2.Prefer LoPro Copper Foil
Conductor and Ground Plate Copper foil surface roughness is also an important factor affecting the insertion loss of microstrip lines. The smoother the surface of the copper foil, the lower the conductor loss. RO4350B provides two types of copper cladding, electrolysable copper foil (ED) and low roughness inversion processed copper foil (LoPro), of which the surface roughness of the ED copper foil is around 3um, while the LoPro copper foil can reach 0.4um, so it can effectively reduce the conductor loss. Figure 2 shows the microstrip line insertion loss comparison of these two types of copper cladding with dielectric substrate thickness of 0.1 mm. It can be seen from the figure that the insertion loss of microstrip line of LoPro copper cladding is 40% smaller than that of ED copper cladding at 24 GHz. The insertion loss comparison of electrolytic copper and inverted copper is shown below:
3.Reasonable choice of surface treatment process
Surface treatment process is also one of the factors affecting conductor loss. There are four common surface treatment processes, which are divided into immersion silver, immersion gold (no nickel gold), nickel gold (nickel 3-5um, gold 2.54-7.62um) and immersion tin. Table 2 gives the electrical parameters of these metals, of which nickel is a ferromagnetic material, its magnetic permittivity of 600, according to the skinning depth formula, the skinning depth of nickel is one order of magnitude smaller than that of other metals, so the surface resistance of nickel is dozens of times greater than that of other metals, resulting in nickel-gold process of the conductor loss is much greater than that of other processes. Figure 3 compares the insertion loss of bare copper, immersed silver and nickel-gold surface treatment processes, with a substrate thickness of 20 mil. As can be seen in the figure, the insertion loss of immersed silver and bare copper is about the same, but the insertion loss of the nickel-gold surface-treated microstrip line is 4 dB/m (10 GHz) larger, and it can be predicted that this difference will be even larger at 24 GHz. The conductivity, magnetic permittivity and skinning depth of the different metals are shown in the graph comparing the insertion loss of the NiAu process with bare copper:
Rogers RO4350B high-frequency board is an ideal material for high-frequency microstrip line and array antenna design due to its excellent dielectric properties and good process compatibility. Its low insertion loss at 24GHz operating frequency is attributed to rational material selection, copper foil surface treatment and refined process optimisation. By carefully selecting the plate thickness, adopting low roughness LoPro copper foil and reasonable surface treatment process, the conductor loss and overall insertion loss can be effectively reduced to enhance the transmission performance of microstrip lines.
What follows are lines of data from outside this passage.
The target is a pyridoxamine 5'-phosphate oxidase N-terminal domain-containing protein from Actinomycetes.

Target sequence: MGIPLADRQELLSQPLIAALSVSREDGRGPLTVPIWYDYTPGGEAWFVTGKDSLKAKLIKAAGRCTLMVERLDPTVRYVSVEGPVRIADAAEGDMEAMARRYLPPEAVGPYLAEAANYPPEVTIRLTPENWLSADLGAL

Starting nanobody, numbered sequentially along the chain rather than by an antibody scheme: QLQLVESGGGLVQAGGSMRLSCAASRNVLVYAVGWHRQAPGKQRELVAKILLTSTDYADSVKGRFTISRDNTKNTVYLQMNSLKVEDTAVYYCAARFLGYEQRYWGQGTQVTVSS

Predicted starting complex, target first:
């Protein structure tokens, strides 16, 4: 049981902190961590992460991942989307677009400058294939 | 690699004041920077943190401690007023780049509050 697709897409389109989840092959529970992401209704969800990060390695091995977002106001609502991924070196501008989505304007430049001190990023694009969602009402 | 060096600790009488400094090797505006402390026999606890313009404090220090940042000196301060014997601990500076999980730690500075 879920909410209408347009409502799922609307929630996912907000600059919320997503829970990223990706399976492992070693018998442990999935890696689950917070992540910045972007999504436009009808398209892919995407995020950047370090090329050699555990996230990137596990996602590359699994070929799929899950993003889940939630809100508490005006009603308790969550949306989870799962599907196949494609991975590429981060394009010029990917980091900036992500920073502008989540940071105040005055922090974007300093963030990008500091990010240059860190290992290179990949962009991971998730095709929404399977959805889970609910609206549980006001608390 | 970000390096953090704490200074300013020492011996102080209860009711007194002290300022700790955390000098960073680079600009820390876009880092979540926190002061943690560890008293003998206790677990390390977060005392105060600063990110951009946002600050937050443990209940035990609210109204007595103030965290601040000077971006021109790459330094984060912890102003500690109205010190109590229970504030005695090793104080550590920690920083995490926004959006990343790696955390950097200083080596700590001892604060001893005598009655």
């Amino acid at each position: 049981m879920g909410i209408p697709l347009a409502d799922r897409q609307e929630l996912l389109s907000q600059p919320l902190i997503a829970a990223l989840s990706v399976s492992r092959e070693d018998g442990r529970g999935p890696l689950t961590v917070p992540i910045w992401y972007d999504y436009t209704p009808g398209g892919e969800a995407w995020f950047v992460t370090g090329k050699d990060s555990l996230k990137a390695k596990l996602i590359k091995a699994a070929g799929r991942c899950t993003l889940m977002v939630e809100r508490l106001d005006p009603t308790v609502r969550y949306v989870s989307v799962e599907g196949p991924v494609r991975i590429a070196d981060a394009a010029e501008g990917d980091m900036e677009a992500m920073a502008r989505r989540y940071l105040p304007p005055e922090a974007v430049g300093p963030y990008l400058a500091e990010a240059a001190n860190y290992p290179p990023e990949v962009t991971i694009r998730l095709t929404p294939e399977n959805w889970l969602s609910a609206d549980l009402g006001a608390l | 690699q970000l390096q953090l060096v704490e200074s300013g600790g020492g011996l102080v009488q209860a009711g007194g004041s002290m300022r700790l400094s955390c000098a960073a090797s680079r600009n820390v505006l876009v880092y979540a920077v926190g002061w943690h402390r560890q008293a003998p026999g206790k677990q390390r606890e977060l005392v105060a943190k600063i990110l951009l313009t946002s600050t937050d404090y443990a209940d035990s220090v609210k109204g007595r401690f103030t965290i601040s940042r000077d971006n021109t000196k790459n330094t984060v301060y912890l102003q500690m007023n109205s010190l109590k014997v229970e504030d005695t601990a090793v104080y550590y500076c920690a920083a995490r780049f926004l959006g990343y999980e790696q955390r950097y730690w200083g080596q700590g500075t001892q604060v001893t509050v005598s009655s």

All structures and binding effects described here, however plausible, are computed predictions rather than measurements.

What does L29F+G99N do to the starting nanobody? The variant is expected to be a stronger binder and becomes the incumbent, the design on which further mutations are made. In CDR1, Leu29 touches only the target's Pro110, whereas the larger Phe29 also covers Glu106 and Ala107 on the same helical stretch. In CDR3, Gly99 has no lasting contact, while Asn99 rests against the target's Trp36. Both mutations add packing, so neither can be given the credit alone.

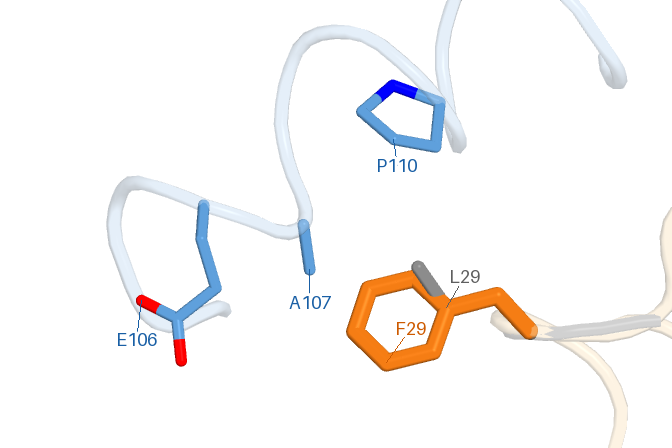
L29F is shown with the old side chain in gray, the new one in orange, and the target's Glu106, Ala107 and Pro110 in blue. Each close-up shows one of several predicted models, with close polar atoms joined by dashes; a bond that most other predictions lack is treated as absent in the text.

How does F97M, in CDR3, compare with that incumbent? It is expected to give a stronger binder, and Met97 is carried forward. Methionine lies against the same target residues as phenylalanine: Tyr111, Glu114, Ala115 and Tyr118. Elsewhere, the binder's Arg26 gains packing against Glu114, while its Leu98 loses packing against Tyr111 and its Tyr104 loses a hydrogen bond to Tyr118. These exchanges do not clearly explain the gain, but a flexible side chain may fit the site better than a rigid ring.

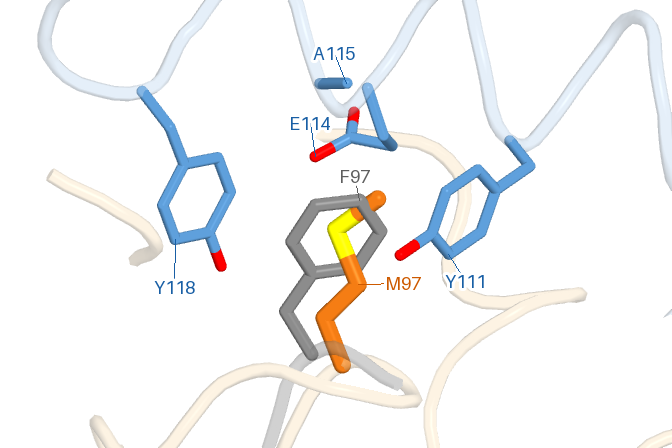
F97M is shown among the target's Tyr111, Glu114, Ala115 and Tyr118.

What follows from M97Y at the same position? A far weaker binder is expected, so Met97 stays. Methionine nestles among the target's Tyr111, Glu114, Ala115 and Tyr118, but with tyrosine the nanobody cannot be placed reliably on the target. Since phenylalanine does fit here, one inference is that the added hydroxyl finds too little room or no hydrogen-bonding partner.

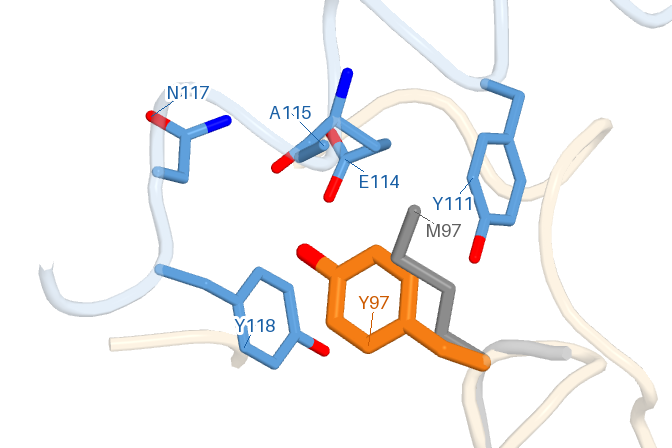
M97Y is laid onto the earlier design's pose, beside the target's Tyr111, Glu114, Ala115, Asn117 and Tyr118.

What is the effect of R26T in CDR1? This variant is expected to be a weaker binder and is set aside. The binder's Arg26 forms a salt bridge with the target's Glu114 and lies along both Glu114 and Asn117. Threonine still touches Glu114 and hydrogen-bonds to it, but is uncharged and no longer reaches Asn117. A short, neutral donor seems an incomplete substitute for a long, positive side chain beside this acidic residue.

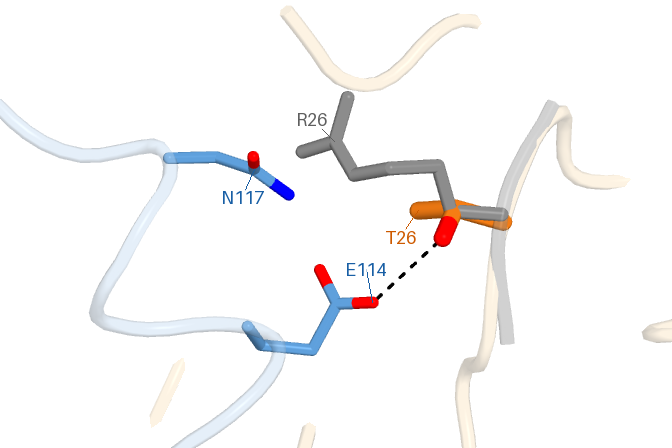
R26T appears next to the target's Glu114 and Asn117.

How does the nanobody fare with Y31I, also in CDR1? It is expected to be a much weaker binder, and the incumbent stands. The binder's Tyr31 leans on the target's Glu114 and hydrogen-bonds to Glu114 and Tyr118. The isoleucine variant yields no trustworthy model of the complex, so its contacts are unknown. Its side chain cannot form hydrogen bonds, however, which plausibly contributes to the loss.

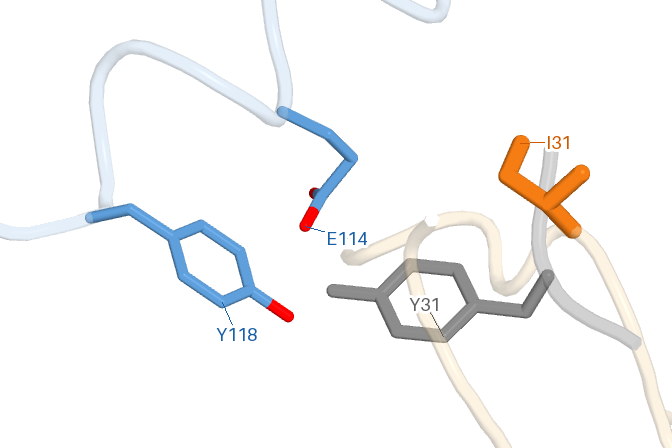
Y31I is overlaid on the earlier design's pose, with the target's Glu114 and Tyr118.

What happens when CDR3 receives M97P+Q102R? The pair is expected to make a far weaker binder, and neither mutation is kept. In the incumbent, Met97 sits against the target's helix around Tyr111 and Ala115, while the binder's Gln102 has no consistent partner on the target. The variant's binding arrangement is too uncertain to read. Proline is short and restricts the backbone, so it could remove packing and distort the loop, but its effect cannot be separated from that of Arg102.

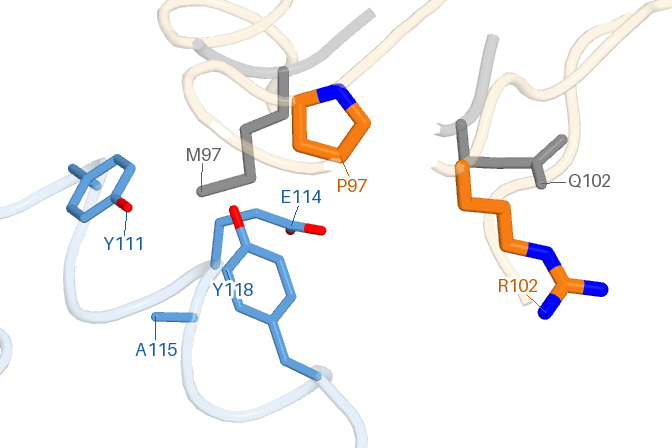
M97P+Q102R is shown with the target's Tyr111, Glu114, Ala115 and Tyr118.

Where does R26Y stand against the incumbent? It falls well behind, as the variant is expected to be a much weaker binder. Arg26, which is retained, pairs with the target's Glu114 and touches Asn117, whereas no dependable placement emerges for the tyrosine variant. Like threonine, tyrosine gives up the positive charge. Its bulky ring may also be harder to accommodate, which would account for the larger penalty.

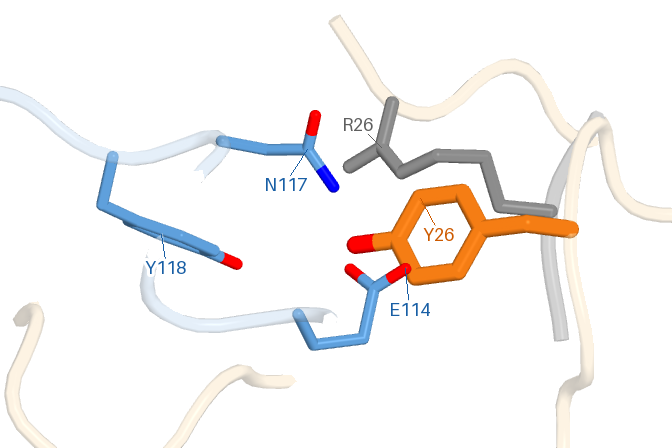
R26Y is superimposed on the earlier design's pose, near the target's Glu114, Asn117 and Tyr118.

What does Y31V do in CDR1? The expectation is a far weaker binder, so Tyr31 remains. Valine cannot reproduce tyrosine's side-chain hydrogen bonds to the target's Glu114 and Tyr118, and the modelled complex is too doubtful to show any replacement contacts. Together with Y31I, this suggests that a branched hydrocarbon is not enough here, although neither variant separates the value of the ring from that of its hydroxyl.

This paper systematically analyses the various loss mechanisms of microstrip lines, combines simulation and actual data, and clarifies the laws of medium and conductor loss variation with frequency and their influencing factors. These research results not only provide a theoretical basis for the design of high-frequency microstrip lines, but also lay a solid foundation for the realisation of high-performance low-loss RF devices. Especially in the application scenario of 24 GHz and below, the cost advantage and performance of RO4350B sheet ensure its prospect of wide application in industry.
In the future, with the continuous development of RF technology, the in-depth study of microstrip line insertion loss and the continuous improvement of the material process will further promote the performance enhancement and cost optimisation of high-frequency circuit design. Rogers RO4350B high-frequency board, as a stable and efficient substrate, will play an important role in more high-frequency communication and radar systems, helping to achieve higher speed and more reliable wireless transmission!